Wright Transportation has amended its lawsuit against Pilot Flying J to accuse the truck stop chain and fuel provider of lying about its diesel fuel prices to defraud the carrier out of owed fuel rebates, according to court documents filed this week.
The Mobile, Ala.-based Wright is one of four carriers who continue to press litigation against Pilot over its fuel rebate withholding scheme uncovered two years ago.
Pilot reached an $85 million class-action settlement with 5,500 trucking companies in 2013, but seven carriers, including Wright, opted out of that deal to pursue separate claims against the company.Pilot also reached a $92 million criminal settlement with the U.S. Department of Justice, absolving the company of any further criminal charges.
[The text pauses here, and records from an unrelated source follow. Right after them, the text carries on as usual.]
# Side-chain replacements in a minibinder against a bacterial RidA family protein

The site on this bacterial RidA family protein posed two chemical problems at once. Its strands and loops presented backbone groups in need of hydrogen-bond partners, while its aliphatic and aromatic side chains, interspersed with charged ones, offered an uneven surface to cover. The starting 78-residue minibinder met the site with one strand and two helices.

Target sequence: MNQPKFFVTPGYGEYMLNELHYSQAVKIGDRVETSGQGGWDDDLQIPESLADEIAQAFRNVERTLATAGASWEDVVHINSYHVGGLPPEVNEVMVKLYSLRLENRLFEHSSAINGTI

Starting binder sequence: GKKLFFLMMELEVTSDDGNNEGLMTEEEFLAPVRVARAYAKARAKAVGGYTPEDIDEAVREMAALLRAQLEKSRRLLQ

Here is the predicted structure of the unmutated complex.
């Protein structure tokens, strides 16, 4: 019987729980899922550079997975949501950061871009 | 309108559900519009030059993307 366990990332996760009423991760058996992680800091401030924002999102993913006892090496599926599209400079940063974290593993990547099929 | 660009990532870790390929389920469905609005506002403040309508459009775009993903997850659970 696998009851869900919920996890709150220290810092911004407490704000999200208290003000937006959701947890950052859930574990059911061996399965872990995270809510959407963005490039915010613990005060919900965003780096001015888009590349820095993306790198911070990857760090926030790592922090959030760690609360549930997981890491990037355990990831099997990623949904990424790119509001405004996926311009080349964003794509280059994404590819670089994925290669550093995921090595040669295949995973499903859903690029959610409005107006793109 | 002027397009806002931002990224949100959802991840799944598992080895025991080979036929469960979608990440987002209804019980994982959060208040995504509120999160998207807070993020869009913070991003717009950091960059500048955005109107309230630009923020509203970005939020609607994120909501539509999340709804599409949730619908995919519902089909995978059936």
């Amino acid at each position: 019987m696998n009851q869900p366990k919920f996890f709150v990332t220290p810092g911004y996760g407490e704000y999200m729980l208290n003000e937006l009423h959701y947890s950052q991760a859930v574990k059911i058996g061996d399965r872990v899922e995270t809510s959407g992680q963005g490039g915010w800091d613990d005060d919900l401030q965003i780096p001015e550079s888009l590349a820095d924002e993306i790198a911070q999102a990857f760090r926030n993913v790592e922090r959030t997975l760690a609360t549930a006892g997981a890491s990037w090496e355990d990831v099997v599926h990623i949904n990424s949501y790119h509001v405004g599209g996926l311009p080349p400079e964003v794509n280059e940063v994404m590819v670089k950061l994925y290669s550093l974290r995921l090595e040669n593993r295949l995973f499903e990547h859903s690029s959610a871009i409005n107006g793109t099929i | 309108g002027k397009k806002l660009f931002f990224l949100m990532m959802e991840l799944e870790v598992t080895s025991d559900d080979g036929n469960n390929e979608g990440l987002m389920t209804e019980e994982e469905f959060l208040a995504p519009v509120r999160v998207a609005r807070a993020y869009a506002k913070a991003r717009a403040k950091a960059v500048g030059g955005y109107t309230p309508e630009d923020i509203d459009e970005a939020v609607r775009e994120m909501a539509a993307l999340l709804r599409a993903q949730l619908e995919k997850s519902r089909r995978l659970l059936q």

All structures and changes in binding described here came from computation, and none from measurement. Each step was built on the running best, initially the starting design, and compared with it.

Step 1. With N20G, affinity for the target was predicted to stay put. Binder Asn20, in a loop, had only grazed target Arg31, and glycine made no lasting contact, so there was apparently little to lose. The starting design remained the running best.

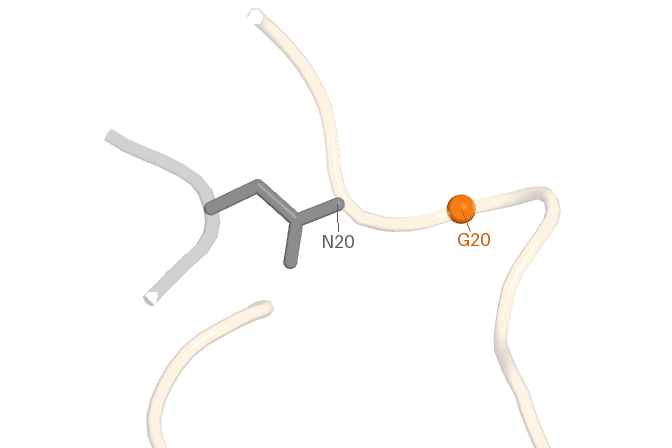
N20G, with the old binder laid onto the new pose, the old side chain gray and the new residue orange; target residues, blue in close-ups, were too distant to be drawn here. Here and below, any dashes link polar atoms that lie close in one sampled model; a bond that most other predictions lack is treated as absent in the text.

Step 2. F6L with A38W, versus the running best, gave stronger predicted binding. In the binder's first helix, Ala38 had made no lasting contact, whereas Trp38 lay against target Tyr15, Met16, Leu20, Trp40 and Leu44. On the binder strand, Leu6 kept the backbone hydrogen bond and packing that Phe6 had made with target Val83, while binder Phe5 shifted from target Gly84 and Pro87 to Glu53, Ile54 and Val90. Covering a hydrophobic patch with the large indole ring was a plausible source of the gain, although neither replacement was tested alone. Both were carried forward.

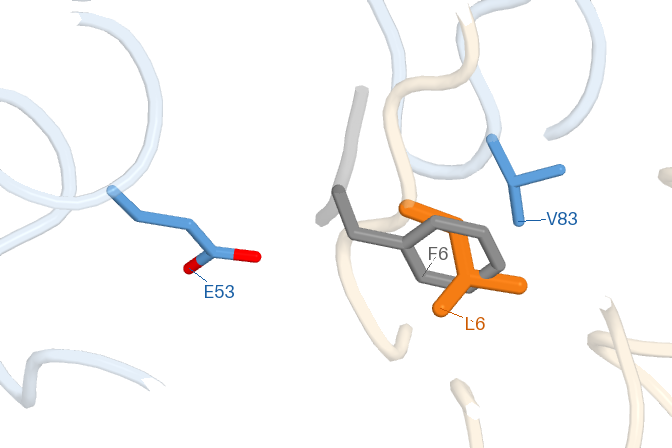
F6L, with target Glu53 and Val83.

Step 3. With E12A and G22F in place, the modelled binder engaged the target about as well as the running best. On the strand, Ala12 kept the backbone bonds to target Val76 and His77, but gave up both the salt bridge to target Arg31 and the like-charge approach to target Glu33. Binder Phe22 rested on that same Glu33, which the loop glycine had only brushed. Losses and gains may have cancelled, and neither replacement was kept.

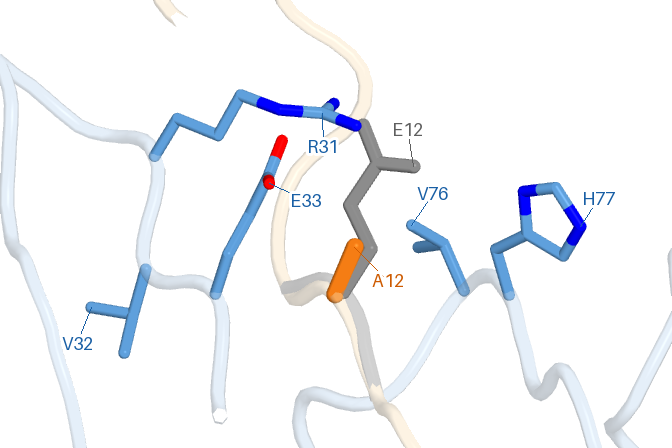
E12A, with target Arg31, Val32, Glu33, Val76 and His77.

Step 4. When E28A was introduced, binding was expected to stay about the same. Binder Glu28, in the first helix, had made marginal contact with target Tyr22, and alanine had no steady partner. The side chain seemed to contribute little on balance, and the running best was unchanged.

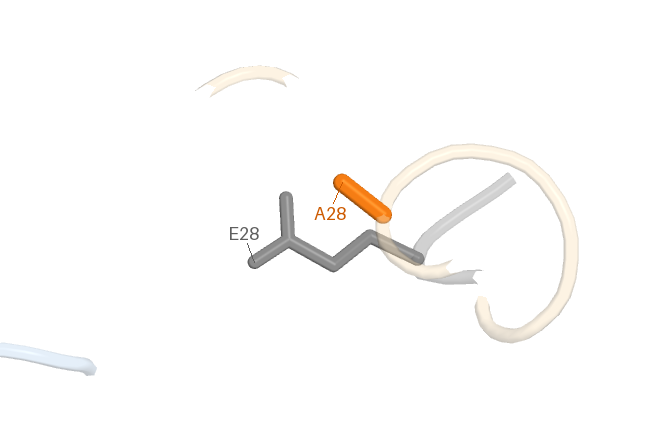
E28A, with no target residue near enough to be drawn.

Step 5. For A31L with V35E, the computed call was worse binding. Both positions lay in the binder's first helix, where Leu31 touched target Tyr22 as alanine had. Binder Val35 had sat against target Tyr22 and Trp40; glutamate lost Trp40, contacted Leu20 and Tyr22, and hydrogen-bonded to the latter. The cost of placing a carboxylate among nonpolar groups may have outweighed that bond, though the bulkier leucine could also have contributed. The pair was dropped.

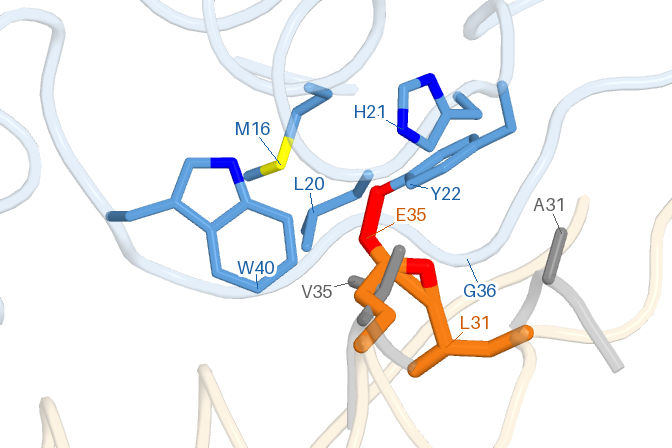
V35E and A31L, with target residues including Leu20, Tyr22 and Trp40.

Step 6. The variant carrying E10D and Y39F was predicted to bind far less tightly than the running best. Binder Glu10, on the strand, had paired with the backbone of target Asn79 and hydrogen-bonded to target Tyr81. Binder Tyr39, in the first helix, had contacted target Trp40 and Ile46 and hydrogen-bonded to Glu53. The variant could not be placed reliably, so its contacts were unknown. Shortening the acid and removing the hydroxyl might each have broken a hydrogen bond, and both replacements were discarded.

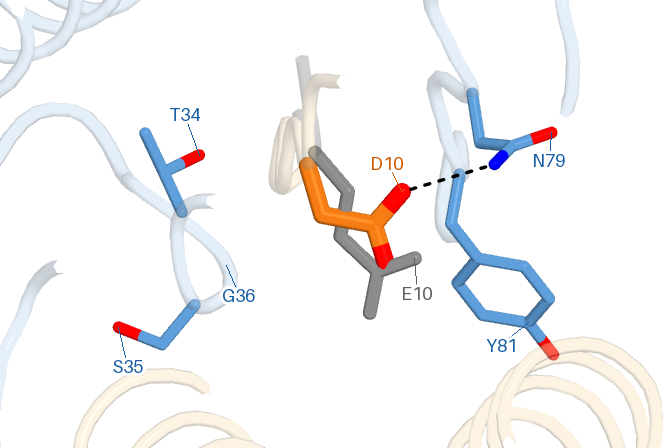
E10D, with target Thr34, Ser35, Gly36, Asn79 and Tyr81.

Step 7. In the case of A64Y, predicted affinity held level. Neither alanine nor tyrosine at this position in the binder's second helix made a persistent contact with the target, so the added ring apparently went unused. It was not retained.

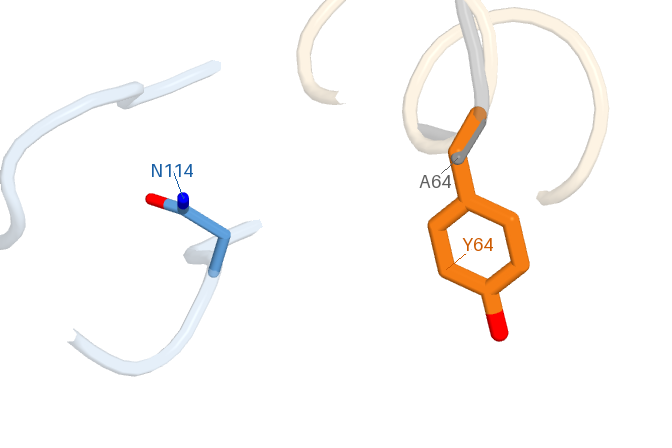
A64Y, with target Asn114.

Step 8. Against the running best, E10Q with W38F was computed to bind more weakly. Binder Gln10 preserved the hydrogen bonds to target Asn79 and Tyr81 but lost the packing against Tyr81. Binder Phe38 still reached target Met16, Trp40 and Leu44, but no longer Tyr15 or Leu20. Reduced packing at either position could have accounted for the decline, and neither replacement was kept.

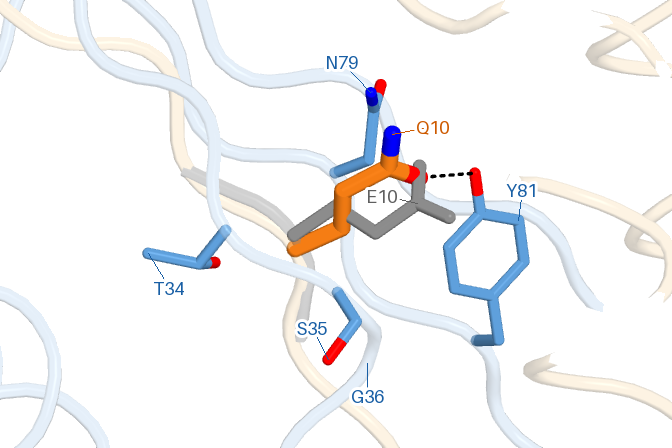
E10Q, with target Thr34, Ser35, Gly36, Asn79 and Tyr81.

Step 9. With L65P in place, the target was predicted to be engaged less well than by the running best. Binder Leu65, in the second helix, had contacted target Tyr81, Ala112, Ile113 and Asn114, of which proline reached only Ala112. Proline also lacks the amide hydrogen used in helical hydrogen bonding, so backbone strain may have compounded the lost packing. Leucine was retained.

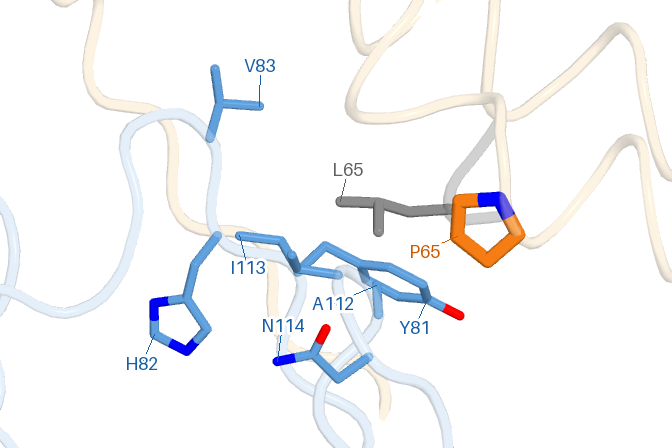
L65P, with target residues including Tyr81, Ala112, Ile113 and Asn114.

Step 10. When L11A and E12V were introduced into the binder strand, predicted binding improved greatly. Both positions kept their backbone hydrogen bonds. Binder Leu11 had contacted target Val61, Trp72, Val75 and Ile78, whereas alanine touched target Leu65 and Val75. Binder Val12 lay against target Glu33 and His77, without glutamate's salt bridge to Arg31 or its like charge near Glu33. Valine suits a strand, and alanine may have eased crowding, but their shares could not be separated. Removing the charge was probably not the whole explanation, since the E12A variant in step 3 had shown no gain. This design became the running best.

Criminal proceedings against individuals within the company, however, can still be pursued.
Wright in its latest accusation says its contract with Pilot dictated that it would pay for diesel from Pilot on a “cost-plus” basis, meaning the price Wright paid for diesel would be whatever Pilot’s costs were plus a pre-determined amount, generally 2 cents. It also was contracted for “retail-minus” pricing, meaning it could pay retail price for diesel minus a pre-determined amount. Its contract stipulated it would pay the cheaper of the two, either cost-plus or retail-minus.
The “cost-plus” or “retail-minus” fuel pricing, based on Pilot’s contracts with big diesel buyers like trucking companies, is the root of its alleged rebate withholding scheme. Carriers and federal investigators accused the company starting in 2013 of systematically and intentionally withholding owed fuel rebates from customers who bought diesel based on the cost-plus or retail-minus system.Carriers would buy diesel at the pump for the pump price, and it was up to Pilot to determine the difference between the pump prices and the pre-agreed upon cost-plus price and then refund carriers the difference.
Pilot allegedly would use so-called “manual calculations” to determine the difference, and that’s where investigators and carriers have accused Pilot of manipulating numbers to refund diesel customers less than what they were owed.
Wright, however, is now accusing Pilot of working the scheme from both ends — claiming they fudged both their costs upward and fudged Wright’s owed fuel rebates lower.
Wright claims in its amended suit that Pilot used the OPIS index to determine its cost instead of using its actual costs.
Earlier this year, three of the seven carriers who opted out of the 2013 settlement reached settlement deals with Pilot, the terms of which were not disclosed.
Since the FBI’s April 2013 raid and lockdown of Pilot’s headquarters in Knoxville, Tenn., 10 Pilot employees have pleaded guilty to charges of fraud and conspiracy charges.